NDRC unveils five new start-ups for Dublin-based accelerator
Health, machine learning, aquaculture and autotech companies included in latest cohort
Representatives from the newest round of start-ups backed by State-backed NDRC: (l-r) Ken Morgan of Spire; Peter Clifford, MEG; Conor Wilson, Sproose; Edel Churchill, MEG; Kate Dempsey, Aqua Licence; Kerrill Thornhill, MEG; and Pat McKenna, Sproose. Photograph: Shane O’Neill
The State-backed NDRC has unveiled the newest round of start-ups backed by its Dublin-based accelerator programme, with five companies getting €135,000 each.
The digital start-ups, which include health, machine learning, aquaculture and autotech companies, will now embark on a six-month acceleration programme based at NDRC’s Digital Exchange offices.
The €135,00 investment includes €100,000 in cash, with the remainder in supports.
Almost 300 businesses have been supported by NDRC, with 17 ventures receiving follow-on funding of more than €500,000 last year. Its portfolio includes Nuritas, SilverCloud Health, Newswhip, and Boxever.
“Bringing a start-up from an idea right through to being ready for investment is a challenging process,” said chief executive of NDRC Ben Hurley.
“With our proven expertise and focus, NDRC is here to help with that progression. A good mix of entrepreneurs in this spring programme will lend itself to an interesting dynamic, with these businesses already showing some progress with their propositions.
“Some are already revenue generating, with enhanced customer discovery already well underway among the founders but the challenge of securing seed investment remains due to changes in the funding ecosystem.”
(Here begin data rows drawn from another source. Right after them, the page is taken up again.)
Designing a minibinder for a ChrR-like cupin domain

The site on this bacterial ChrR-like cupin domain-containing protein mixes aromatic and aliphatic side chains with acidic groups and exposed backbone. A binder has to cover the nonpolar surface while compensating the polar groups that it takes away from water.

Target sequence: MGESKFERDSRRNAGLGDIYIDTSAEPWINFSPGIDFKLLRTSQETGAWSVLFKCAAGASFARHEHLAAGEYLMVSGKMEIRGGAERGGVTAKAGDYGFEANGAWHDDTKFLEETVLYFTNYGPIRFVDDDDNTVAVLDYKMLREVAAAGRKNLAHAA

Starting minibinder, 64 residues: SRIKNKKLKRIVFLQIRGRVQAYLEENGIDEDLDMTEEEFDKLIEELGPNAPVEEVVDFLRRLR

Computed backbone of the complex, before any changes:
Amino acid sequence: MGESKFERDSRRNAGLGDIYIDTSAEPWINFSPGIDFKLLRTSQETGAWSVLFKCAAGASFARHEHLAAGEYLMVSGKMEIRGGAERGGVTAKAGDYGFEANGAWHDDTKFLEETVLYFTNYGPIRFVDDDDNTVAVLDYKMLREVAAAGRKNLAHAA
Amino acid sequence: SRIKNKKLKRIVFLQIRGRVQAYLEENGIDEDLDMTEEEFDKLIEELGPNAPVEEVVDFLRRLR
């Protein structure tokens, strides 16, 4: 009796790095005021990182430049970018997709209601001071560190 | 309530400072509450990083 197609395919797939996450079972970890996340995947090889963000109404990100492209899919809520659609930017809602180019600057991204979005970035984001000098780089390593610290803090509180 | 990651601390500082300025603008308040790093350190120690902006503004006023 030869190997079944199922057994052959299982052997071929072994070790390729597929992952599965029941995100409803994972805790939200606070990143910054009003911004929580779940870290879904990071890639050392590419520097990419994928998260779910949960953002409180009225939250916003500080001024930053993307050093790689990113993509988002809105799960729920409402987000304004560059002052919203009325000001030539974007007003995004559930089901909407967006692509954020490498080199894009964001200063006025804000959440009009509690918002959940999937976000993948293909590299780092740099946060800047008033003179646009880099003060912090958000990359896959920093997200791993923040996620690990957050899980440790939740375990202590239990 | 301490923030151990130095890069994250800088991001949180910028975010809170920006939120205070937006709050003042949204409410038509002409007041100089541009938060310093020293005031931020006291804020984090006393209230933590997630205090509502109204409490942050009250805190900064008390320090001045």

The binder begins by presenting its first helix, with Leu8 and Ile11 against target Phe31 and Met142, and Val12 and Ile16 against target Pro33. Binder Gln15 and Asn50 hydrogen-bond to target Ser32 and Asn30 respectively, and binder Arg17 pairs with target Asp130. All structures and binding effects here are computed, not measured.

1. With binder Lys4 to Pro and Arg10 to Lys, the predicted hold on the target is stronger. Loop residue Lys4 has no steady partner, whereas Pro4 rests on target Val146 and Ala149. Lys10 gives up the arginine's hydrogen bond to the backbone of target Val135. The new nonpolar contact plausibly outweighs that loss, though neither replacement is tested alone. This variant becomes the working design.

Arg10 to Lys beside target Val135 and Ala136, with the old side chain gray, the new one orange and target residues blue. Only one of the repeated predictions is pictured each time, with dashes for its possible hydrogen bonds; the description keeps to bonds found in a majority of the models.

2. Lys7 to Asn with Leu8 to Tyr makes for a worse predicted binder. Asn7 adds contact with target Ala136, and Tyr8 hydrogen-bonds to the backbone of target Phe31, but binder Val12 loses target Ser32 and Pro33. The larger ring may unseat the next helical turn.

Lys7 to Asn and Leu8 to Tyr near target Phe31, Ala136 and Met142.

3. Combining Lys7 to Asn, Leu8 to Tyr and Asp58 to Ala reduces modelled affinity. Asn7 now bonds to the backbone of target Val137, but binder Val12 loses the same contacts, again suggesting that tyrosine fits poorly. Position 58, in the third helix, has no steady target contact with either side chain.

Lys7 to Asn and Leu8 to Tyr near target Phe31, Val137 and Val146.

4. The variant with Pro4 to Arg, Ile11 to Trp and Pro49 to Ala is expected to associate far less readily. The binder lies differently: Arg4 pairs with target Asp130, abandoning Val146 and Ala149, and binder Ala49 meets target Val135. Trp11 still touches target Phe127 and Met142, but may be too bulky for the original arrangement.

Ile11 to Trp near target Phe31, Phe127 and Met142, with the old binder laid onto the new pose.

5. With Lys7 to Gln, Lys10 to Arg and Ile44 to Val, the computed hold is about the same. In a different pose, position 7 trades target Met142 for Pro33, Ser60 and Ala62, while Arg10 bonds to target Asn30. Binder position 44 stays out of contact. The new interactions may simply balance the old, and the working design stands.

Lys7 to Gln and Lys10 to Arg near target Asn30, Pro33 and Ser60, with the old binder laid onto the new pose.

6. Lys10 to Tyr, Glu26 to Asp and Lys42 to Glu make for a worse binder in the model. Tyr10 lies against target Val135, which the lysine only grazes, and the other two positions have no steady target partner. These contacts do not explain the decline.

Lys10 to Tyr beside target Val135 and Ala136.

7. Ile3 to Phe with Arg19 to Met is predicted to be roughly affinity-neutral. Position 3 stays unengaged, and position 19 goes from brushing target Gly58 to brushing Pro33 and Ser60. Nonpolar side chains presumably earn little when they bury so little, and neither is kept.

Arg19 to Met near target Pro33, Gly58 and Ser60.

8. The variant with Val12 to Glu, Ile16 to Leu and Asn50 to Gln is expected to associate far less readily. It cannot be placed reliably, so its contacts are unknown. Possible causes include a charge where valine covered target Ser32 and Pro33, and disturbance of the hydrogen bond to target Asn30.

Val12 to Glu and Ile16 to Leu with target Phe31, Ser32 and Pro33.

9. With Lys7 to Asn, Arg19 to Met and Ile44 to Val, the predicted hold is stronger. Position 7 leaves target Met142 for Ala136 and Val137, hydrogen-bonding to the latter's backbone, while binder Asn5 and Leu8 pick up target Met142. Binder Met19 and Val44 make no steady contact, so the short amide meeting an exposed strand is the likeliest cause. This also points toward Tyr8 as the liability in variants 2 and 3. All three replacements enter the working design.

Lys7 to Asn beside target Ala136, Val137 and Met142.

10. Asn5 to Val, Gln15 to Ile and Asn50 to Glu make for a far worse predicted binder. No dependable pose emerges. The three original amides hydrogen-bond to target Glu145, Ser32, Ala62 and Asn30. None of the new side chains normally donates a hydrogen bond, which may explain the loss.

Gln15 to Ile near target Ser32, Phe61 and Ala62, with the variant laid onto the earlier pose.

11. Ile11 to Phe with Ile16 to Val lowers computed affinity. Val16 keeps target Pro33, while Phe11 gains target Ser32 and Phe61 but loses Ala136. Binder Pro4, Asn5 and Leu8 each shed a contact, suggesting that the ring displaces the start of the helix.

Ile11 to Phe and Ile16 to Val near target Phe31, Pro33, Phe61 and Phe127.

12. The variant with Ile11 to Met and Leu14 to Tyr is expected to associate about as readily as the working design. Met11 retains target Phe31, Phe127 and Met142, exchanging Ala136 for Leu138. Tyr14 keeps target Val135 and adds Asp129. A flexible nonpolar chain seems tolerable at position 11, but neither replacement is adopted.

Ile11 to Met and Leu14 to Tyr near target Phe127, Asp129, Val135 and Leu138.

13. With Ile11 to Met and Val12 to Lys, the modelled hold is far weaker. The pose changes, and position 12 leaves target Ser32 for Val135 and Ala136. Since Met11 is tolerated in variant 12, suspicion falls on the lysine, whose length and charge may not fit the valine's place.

The five new companies include healthcare focused MEG, which creates mobile first, paperless tools to help improve the quality of healthcare; Sproose, which offers companies a suite of services to businesses such as laundry, bike repair, couriers, dentistry; vehicle incident management company Spire; Aqualicense , which improves wait times for organisations seeking aquaculture licenses; and Machine Learning Programs, which predicts the likelihood of people making claims, using machine learning and statistical models.